Les 10 commandements de l’écrivain 🎧🖋️

ÉCRIRE DE LA FICTION, C’EST JOUER A DIEU.

L’écrivain est celui qui crée des personnages et les anime. Il choisit les lieux, les actions, les costumes et les décors, tous les détails des situations susceptibles de rendre le récit passionnant. L’écrivain joue à Dieu, avec jubilation. Dans le meilleur des cas, s’il est bon, s’il joue bien, sa création prend vie et les êtres de papier commencent à user de libre arbitre. L’intrigue s’écrit toute seule. Ne lui « reste que » la question du style, à polir longuement en tête-à-tête avec lui-même.
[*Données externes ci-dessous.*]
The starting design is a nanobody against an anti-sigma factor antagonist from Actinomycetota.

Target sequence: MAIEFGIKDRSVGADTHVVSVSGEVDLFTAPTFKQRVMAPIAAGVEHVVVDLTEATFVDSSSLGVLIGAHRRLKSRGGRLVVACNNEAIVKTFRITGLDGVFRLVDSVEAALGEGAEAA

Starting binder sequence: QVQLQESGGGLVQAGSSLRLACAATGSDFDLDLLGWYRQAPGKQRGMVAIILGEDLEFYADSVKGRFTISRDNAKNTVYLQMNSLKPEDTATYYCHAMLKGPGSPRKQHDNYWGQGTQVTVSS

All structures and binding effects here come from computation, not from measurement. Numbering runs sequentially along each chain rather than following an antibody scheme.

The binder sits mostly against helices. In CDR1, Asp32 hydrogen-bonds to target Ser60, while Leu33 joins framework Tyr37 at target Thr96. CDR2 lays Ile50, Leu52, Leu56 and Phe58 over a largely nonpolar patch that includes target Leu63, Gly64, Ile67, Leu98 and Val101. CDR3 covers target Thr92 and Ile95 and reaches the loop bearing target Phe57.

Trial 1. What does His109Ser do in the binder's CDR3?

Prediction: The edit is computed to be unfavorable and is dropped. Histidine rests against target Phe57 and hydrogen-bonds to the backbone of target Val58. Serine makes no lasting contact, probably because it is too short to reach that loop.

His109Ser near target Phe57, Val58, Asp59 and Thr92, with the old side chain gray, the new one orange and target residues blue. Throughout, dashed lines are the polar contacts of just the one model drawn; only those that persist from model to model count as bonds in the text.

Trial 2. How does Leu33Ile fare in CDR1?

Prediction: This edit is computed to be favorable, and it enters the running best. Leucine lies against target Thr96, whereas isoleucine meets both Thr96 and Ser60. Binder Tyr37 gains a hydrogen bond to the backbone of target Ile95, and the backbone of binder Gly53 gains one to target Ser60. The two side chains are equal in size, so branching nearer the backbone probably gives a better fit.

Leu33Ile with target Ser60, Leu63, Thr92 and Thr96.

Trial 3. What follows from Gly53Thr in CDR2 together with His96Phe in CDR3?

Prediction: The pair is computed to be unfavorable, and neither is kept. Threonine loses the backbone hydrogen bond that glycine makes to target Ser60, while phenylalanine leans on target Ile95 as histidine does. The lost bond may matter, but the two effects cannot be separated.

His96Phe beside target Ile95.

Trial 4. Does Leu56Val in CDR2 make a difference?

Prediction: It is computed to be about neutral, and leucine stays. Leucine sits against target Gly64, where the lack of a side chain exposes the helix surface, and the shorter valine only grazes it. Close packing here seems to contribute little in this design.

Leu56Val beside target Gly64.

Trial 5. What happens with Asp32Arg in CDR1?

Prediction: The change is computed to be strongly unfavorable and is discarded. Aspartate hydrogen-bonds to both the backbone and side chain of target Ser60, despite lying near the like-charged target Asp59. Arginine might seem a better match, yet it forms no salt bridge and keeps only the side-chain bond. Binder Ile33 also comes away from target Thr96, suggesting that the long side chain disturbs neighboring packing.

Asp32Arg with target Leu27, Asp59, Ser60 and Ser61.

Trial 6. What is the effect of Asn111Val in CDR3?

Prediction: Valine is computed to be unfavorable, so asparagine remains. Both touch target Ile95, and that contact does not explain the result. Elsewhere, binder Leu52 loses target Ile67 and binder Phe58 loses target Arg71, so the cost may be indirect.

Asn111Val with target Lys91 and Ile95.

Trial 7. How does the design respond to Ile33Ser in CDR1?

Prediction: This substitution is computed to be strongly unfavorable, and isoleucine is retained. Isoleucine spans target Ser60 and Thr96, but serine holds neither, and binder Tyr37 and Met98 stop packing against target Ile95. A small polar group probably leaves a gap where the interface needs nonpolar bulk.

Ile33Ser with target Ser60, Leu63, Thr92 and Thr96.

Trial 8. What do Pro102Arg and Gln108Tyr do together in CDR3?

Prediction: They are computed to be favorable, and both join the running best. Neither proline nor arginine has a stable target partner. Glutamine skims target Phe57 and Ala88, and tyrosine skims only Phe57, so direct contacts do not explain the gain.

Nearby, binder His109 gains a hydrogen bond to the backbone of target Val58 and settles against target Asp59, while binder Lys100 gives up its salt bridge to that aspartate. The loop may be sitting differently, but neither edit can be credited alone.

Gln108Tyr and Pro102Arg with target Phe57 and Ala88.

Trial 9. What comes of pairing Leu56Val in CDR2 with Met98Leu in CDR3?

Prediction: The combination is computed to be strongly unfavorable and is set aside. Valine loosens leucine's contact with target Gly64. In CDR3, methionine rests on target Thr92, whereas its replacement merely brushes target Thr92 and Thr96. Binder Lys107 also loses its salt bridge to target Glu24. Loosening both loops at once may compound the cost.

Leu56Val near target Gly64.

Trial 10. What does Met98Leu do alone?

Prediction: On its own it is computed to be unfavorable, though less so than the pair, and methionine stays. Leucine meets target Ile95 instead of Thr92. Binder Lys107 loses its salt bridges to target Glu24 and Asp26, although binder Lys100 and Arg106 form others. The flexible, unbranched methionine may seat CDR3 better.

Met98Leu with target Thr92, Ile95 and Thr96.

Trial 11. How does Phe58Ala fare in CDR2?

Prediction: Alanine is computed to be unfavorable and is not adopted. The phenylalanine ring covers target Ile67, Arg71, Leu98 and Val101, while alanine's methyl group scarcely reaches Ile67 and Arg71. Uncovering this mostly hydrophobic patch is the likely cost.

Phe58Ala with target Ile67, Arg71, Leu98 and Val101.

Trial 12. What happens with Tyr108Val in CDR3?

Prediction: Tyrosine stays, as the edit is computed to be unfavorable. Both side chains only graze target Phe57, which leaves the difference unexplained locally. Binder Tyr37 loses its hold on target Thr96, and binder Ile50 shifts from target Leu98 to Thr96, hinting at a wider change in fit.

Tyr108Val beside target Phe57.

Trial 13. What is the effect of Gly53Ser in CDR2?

Dans ce blog,  Dieu, c’est Moi. Et comme je suis Dieu, je vous tutoie. C’est parti.

Voici les tables de Ma loi.

Commandement n°1 – SOIS SINCÈRE

N’essaye surtout pas d’écrire à tout prix sur un sujet qui ne t’intéresse qu’à moitié, sous prétexte que c’est ce qui marche cette saison. Mets autant de toi que tu le peux dans ton roman, c’est ce qui fera son originalité, sa force.

Crois en ce que tu écris. Comment savoir si ça vaut le coup ? Facile ! Si lorsque ta séance d’écriture est terminée, tu te sens bien, léger, joyeux. Si tu as le sentiment d’avoir bien travaillé. Si tu n’as pas senti passer la journée et que tu es tout étonné qu’il soit déjà 17 heures, c’est bon signe. Tu es sur le bon chemin.

Ça ne veut pas forcément dire que c’est bon, mais prendre du plaisir est une condition nécessaire (pas suffisante).

Commandement n°2 – SOIS LUCIDE

Sois honnête avec toi-même. Avec les autres aussi, bien sûr, mais commence donc par toi, comme tu le sais déjà, tu ne seras jamais si bien servi que par toi-même, ce serait dommage de tout faire foirer par complaisance ou pire, par paresse.

La complaisance est ton ennemie, à chaque étape de ta vie. Relis-toi honnêtement. Quand ça ne marche pas, tu le sais. Tu vois bien quand quelque chose cloche, que ton texte ne tient pas la route, que l’idée était mauvaise. Ne t’obstine pas. Ça arrive. Ce n’est pas grave.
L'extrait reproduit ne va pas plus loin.